For those who have never visited, the main associations with Dubai, Abu Dhabi, Sharjah, or Doha tend to be luxury cars and shiny modern skyscrapers.[1] Universities would not be high on the list. Yet many international universities have set up international branch campuses in these countries, alongside the domestic universities with their wide range of subjects, including journalism studies. Teaching in the United Arab Emirates (UAE) is primarily the reserve of Western, English-speaking professors and teachers sent to the Gulf at the request of the respective head of state (cf. e.g. Martin 2012: no page number).

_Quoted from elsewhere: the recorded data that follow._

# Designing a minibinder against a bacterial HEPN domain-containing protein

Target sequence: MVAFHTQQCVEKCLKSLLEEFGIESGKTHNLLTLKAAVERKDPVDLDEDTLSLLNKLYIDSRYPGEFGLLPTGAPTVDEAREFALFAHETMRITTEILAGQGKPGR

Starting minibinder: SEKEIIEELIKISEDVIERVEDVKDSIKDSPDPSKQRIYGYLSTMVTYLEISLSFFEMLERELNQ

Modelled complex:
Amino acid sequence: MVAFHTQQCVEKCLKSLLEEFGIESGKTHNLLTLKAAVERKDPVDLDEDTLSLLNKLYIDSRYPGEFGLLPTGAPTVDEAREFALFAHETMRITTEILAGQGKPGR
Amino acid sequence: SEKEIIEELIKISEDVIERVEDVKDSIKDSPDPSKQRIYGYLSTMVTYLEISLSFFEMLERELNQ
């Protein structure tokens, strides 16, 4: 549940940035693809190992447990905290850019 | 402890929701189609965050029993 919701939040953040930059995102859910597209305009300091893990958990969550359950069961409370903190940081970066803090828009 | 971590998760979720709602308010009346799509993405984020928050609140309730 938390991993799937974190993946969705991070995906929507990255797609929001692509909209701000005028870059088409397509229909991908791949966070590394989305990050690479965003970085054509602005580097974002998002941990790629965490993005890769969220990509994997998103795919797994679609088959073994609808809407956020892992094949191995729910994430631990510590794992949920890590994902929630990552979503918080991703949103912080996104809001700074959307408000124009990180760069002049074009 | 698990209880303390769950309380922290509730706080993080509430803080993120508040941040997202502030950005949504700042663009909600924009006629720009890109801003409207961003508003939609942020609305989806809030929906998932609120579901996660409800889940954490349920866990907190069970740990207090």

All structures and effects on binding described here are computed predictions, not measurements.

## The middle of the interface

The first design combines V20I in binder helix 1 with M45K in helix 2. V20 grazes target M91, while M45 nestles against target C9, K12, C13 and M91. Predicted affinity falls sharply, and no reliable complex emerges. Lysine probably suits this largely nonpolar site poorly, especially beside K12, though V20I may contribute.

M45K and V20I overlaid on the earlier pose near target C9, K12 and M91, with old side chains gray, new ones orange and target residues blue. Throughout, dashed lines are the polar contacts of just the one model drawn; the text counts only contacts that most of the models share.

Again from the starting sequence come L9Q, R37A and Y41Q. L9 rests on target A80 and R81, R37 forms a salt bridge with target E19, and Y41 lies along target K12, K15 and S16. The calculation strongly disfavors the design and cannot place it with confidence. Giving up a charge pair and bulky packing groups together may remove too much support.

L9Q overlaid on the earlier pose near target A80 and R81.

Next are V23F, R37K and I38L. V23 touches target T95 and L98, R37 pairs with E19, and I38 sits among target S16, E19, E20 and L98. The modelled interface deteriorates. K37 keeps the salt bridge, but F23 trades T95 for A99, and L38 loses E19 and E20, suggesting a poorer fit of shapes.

The fact that the education systems of these countries have, at their own request, been implanted with Western mechanisms like some kind of foreign body, results in a range of tensions. Is the self-image of journalism, the public sphere, and transparency, as anchored in Western media teaching, antithetically opposed to the cultural and political reality of the oil-rich Gulf states? Is more academic teaching of journalism and media in a non-democratic sphere not automatically doomed to fail? What professional intentions do locals have when studying journalism in the first place? And, at hyper-modern universities in futuristic-looking cities, what remains of the illusion of being able to act just as one would in the West? Does the entire construct cause disillusionment or fatigue among Western expats? These are the questions that arise when one examines the situation of those who teach journalism in such countries.

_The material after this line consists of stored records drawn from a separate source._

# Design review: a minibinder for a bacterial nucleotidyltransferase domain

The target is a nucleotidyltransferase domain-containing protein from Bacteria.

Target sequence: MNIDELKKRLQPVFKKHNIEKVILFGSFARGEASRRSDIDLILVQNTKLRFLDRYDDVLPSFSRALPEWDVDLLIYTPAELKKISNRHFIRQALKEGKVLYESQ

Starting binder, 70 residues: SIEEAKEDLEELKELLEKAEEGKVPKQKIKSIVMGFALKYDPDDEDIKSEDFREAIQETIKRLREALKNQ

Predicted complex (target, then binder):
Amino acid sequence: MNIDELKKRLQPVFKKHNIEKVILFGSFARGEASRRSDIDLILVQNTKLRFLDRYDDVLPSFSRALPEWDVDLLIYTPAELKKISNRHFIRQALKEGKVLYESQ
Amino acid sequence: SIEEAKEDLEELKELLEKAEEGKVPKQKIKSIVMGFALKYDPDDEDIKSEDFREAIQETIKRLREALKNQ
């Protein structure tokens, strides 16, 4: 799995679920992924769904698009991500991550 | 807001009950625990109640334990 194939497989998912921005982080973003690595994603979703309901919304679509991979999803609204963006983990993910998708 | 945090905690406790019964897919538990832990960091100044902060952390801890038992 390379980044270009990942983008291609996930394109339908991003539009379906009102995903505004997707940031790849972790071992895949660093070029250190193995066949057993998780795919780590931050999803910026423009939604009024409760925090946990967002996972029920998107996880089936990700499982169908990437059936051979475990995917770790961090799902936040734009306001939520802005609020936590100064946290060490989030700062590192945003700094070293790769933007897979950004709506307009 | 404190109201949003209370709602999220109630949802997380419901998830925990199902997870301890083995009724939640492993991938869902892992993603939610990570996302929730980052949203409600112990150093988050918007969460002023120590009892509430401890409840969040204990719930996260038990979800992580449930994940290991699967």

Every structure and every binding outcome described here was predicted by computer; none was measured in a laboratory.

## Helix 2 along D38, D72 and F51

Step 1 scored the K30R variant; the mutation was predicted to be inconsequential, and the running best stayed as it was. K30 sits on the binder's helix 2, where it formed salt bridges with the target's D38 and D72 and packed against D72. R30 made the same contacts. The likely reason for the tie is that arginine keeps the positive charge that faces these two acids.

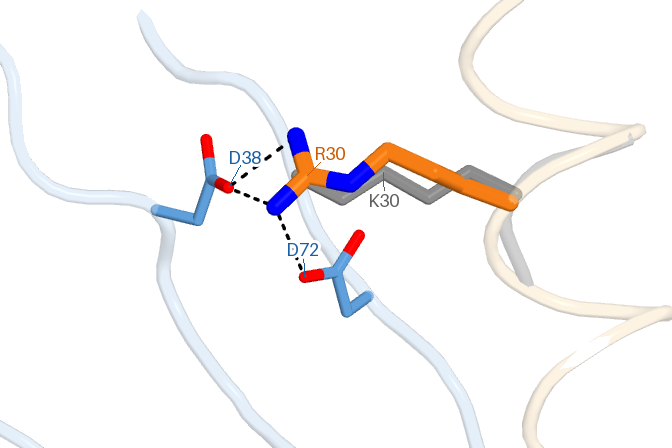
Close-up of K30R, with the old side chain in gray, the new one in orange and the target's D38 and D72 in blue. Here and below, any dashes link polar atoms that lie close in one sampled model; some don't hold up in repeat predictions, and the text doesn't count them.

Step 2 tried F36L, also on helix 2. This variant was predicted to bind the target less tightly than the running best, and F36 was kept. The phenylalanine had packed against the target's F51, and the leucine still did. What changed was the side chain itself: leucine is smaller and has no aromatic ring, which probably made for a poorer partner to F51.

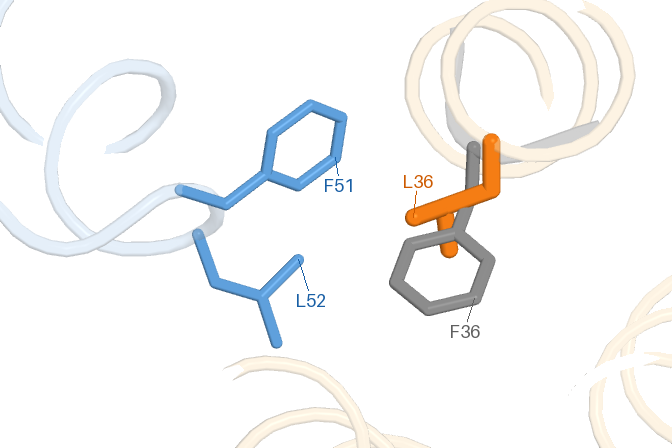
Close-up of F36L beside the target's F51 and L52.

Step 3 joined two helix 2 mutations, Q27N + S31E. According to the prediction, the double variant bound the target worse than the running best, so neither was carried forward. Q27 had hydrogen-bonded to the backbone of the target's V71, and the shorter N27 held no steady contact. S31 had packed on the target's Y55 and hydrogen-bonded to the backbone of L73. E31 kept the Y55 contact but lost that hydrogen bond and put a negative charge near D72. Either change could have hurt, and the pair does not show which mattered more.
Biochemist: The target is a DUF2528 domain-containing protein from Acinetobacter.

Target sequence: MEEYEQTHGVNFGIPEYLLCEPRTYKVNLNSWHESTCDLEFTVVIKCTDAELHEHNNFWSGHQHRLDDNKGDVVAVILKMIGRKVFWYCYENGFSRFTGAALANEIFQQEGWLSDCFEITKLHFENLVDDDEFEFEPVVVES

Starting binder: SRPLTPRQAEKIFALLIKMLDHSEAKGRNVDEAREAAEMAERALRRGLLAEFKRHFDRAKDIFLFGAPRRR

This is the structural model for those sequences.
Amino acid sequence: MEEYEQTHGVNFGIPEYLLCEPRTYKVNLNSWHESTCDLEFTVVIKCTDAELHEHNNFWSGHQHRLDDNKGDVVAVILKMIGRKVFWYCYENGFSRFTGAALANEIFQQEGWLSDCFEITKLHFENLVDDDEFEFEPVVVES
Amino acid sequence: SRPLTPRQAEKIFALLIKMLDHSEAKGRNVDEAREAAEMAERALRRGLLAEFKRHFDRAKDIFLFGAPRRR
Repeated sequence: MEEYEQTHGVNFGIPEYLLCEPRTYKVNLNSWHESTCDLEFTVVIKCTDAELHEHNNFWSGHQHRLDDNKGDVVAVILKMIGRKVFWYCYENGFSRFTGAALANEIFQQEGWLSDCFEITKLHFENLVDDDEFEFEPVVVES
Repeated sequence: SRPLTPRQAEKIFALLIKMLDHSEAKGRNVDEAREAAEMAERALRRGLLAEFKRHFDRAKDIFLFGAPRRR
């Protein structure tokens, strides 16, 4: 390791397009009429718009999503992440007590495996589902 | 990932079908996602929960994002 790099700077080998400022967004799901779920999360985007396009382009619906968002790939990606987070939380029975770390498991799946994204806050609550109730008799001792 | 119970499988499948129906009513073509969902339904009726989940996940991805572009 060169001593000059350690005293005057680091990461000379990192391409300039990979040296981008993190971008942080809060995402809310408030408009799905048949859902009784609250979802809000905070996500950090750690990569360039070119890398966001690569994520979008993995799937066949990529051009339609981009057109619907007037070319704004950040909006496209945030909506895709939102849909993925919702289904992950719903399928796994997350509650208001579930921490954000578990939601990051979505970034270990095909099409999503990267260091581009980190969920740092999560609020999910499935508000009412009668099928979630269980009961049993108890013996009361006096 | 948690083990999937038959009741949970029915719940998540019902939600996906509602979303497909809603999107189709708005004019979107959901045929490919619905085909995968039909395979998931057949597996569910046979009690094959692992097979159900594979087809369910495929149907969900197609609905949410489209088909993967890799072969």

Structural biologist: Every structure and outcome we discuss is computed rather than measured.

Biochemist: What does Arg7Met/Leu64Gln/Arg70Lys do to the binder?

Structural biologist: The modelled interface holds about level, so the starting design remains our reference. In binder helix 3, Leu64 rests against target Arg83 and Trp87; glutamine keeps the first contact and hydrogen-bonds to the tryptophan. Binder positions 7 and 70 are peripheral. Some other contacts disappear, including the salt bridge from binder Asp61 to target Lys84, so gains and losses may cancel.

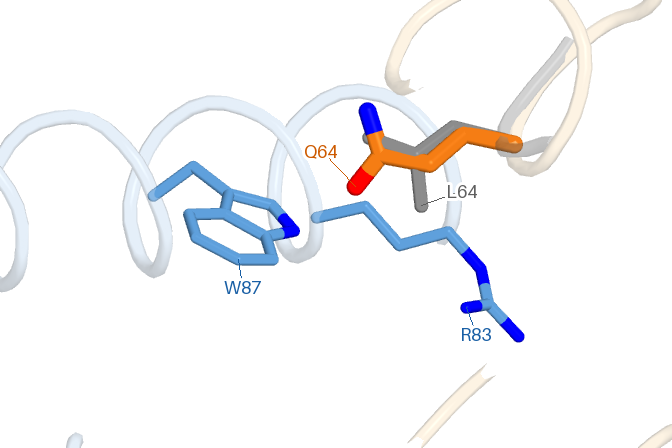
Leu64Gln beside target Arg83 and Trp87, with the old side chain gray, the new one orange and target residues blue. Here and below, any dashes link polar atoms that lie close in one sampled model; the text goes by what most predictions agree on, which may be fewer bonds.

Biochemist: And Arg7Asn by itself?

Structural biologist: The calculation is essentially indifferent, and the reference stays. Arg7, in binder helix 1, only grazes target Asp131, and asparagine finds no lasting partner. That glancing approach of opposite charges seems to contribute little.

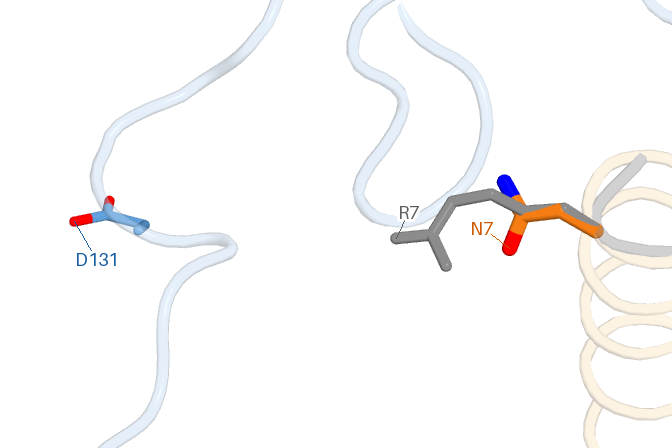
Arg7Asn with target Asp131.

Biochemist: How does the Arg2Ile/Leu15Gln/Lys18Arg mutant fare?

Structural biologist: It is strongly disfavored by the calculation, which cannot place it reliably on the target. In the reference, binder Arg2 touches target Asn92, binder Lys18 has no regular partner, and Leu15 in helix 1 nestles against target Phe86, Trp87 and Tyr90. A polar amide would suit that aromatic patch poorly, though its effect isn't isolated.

Although these teachers and educators are equipped with the journalistic tools of the Western world, they are able to present only a ›light‹ version of this knowledge and self-image. The fear of losing their visas is just one of the barriers they face.
Diplomatic relations between the UAE and Qatar were halted in June 2017, with talks only resuming in late 2020, yet the situation in the two countries is very similar. Both, for example, have outstanding media infrastructures (cf. Kirat 2012: 458). Both are developing countries from a socio-cultural point of view, even though – in contrast to most countries in Africa and Asia – their rich natural supplies of oil and gas put them among the richest countries in the world (cf. Scholz 2000: 132). Neither country grew up organically; instead both can be seen as a »human construction, formed on a drafting table as an act of will« (Hermann 2011: 102).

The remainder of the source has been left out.